1978年10月,徐邦达与学生们在青岛博物馆鉴定书画。自左至右:杨臣彬、肖燕翼、徐邦达、杨新

  念往事,忆故友

  谢辰生

  我和徐邦达是几十年的朋友了。

  我们最早相识在上海。那还是解放前,我随郑振铎先生工作,要将张绗收藏的书画整理出版,因为他的很多藏品都流散到国外去了,我们想通过出书留下来点东西。徐邦达也参与了这项工作,我们就算认识了,但没什么交往,仅仅见过几次面。

  解放后,国家成立文物部门,我和徐邦达就都到北京来了,在文物处当业务秘书,那时我们天天在一块儿,就熟了。当时的办公地点在团城,成立了一个收购小组,征集社会文物,每天有很多人来送东西,书画这部分都是经张绗和徐邦达过目的。我不是这方面的专家,负责起草法律文件,但我和他们经常在一起。那时挺有意思的,有东西送来,我也跟着看,在他们的你一言我一语中,增长了很多知识。在我印象中,徐邦达身体很瘦弱,但精力充沛。记得北海旁边有一个小铺,饭菜真好,我们就经常去那里吃饭,打打牙祭,聊聊天,我没多少钱,都是徐邦达他们掏钱。有一天徐邦达特别高兴,收了一件黄庭坚的作品,名字我记不清了,但大家都说“不得了了”,于是就又吃了一顿。

  经过一段时期,征集、捐献积累了很多好东西,每登记入册一批,就送到故宫一批。于是,1953年决定在故宫搞绘画馆,1955年正式对外开放,这是故宫开办的第一个专题展馆,在筹备、建立、陈列过程中,郑振铎、张绗和徐邦达是主力,做了很多工作,可谓功不可没。这期间,为充实业务单位,徐邦达和一些同志被调到故宫工作,我们虽然不在一起了,但我经常到故宫去,和他见面的机会也还很多。应该说,通过这些工作,在实践中见的东西多了,徐邦达的书画鉴定功力就又丰富了,他能够取得今天这样的成就不是一蹴而就的。
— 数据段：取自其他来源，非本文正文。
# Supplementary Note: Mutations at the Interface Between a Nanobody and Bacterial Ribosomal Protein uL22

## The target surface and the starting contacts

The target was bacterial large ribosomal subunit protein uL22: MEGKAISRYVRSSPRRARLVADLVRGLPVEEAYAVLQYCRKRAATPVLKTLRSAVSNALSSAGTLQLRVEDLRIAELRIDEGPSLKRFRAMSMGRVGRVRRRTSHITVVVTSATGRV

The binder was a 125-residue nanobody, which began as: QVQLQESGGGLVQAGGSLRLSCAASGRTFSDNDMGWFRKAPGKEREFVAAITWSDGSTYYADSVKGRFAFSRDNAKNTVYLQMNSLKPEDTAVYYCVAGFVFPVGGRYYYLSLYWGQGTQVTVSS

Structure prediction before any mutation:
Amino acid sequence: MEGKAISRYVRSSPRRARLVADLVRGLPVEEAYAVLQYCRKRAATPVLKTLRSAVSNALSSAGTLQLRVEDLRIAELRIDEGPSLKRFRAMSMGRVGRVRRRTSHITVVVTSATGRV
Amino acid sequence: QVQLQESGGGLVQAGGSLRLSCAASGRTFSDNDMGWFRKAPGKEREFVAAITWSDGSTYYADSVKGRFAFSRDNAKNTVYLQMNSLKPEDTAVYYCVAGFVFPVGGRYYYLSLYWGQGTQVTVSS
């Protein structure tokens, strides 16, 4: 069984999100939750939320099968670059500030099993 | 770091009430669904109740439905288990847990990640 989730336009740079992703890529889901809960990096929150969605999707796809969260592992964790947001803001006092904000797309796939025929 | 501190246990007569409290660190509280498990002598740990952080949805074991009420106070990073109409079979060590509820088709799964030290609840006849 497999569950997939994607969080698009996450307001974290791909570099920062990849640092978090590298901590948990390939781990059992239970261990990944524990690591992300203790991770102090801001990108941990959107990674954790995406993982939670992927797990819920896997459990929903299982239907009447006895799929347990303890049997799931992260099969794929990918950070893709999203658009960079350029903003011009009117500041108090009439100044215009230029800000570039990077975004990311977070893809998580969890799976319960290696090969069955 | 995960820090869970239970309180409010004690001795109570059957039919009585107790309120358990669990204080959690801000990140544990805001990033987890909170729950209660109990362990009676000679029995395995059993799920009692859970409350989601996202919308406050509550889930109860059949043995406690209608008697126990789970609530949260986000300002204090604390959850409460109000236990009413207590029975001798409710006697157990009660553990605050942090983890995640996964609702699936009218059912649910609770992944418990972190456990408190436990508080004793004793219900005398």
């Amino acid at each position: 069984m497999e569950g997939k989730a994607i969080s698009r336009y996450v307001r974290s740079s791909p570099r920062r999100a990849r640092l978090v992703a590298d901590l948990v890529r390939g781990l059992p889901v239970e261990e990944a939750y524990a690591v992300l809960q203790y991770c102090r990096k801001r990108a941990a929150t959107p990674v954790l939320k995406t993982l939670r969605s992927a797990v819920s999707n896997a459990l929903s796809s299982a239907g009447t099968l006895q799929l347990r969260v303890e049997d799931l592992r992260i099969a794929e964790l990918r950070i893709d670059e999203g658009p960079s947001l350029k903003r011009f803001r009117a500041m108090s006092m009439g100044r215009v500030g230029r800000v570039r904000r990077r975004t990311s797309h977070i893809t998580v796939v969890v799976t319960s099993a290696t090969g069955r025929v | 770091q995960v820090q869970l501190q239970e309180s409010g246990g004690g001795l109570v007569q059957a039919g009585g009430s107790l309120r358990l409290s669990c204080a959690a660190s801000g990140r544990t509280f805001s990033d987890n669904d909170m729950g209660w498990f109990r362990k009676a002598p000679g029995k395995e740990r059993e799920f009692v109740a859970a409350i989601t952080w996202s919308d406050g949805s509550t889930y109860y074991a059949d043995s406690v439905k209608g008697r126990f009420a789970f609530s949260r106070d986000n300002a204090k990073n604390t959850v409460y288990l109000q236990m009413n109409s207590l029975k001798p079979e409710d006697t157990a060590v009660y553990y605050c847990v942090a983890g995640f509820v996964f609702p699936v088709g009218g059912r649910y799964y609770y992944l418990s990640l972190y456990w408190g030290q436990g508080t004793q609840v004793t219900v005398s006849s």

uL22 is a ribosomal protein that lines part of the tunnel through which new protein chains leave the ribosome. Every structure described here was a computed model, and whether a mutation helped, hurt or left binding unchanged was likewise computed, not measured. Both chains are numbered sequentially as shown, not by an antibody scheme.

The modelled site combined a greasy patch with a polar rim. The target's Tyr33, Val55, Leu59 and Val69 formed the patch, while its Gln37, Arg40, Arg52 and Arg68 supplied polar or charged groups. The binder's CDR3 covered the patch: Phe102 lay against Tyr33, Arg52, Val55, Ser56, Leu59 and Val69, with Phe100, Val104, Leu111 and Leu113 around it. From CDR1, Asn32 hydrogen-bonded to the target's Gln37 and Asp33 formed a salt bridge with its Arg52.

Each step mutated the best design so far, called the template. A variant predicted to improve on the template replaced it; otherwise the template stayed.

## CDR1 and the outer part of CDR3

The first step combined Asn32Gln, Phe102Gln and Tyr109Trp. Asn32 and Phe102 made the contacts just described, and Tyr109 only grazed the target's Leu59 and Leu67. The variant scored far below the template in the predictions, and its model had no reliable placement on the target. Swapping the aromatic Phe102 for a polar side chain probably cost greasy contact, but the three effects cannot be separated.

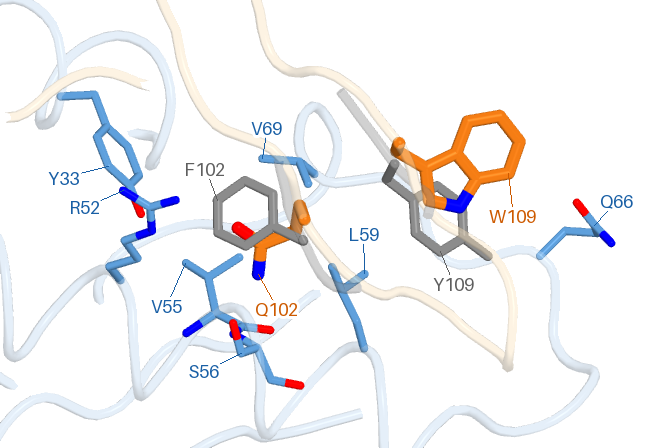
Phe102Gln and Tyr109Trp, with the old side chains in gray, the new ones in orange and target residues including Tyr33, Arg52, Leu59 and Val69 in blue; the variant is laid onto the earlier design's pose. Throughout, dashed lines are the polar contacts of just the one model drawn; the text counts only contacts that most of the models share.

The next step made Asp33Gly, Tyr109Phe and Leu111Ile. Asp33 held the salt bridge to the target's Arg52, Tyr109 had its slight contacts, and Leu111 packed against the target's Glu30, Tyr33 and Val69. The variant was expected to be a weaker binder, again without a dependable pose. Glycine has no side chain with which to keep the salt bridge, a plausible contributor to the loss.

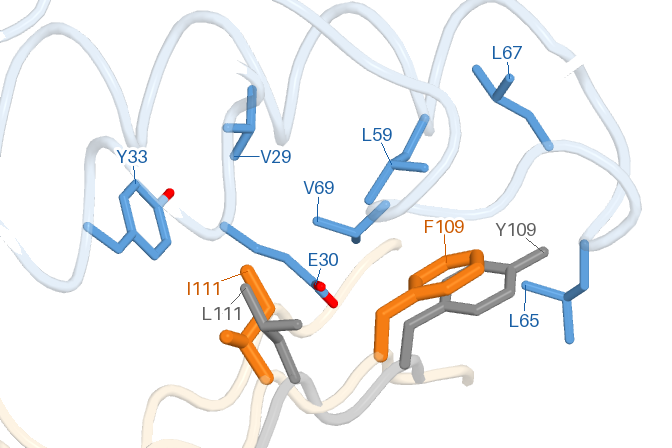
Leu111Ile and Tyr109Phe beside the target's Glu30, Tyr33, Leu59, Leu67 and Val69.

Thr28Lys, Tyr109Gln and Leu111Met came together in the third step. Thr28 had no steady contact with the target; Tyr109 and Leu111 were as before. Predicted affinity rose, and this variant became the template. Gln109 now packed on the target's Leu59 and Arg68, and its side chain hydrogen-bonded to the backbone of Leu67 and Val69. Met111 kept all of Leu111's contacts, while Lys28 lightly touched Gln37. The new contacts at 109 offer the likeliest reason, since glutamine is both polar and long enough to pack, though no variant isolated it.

  1981年,国家文物局决定由我出面组织成立全国书画鉴定小组,这个小组集中了徐邦达、启功、谢稚柳、杨仁恺、刘九庵、傅熙年6位专家,我给他们做组织、协调和服务工作。我们计划每年上下半年各3个月,到全国各地的博物馆和部分私人藏家那里鉴定书画作品,设定了3个任务:鉴定、传承、出版。这是一项空前绝后的很了不起的工程,一下就搞了8年,发现了不少好东西,更摸清了全国书画的家底。在这8年中,每年至少有半年我和徐邦达是在一块儿的,这段时间,大家在一起交流,虽然很劳累,但工作得非常愉快。通过鉴定、记录、拍照等工作,最终落实了目录、图目、精品录3本书,由于出版工作是在20年后才全部完成,其间因许多事情我和徐邦达还是会经常见面。

    听闻徐邦达去世的消息我很难受,我们曾经在一起做了这么些事情。当年的七人小组,现在只剩下我和傅熙年了,他这一走,老一代人几乎已经没有了。但愿,念往事,忆故友。(本报记者云菲采访整理) 

  半世纪,师生情

  杨臣彬

  在我的记忆里,我是从上世纪50年代中期开始与徐邦达先生接触的。1952年我到故宫,1956年向徐先生学书画前,我协助朱家溍先生从事宫廷原状陈列工作,跟朱老干了些年后,觉得自己的兴趣不在宫廷史上,征得朱老的同意,我到了书画组。徐先生是组里唯一的“老”专家,当时他40多岁,我才20多岁。我在先生身边,算是初学的小学生。先生为人非常和蔼可亲,对年轻人知无不言、言无不尽,加上我自己对书画鉴定有着强烈的学习愿望,所以每次请教时都能有很大收获,在工作中我还主动为先生的研究工作做一些打下手的事,整理记录、寻找资料,先生也毫无保留地指导我,提醒我要在文史、书画史这些基础知识上下功夫。那时我和先生在一个办公室,座位只隔着一道板壁,掉过头来我随时可以向他请教。可以说,我在书画研究和鉴定上一入门就得益于先生的教诲。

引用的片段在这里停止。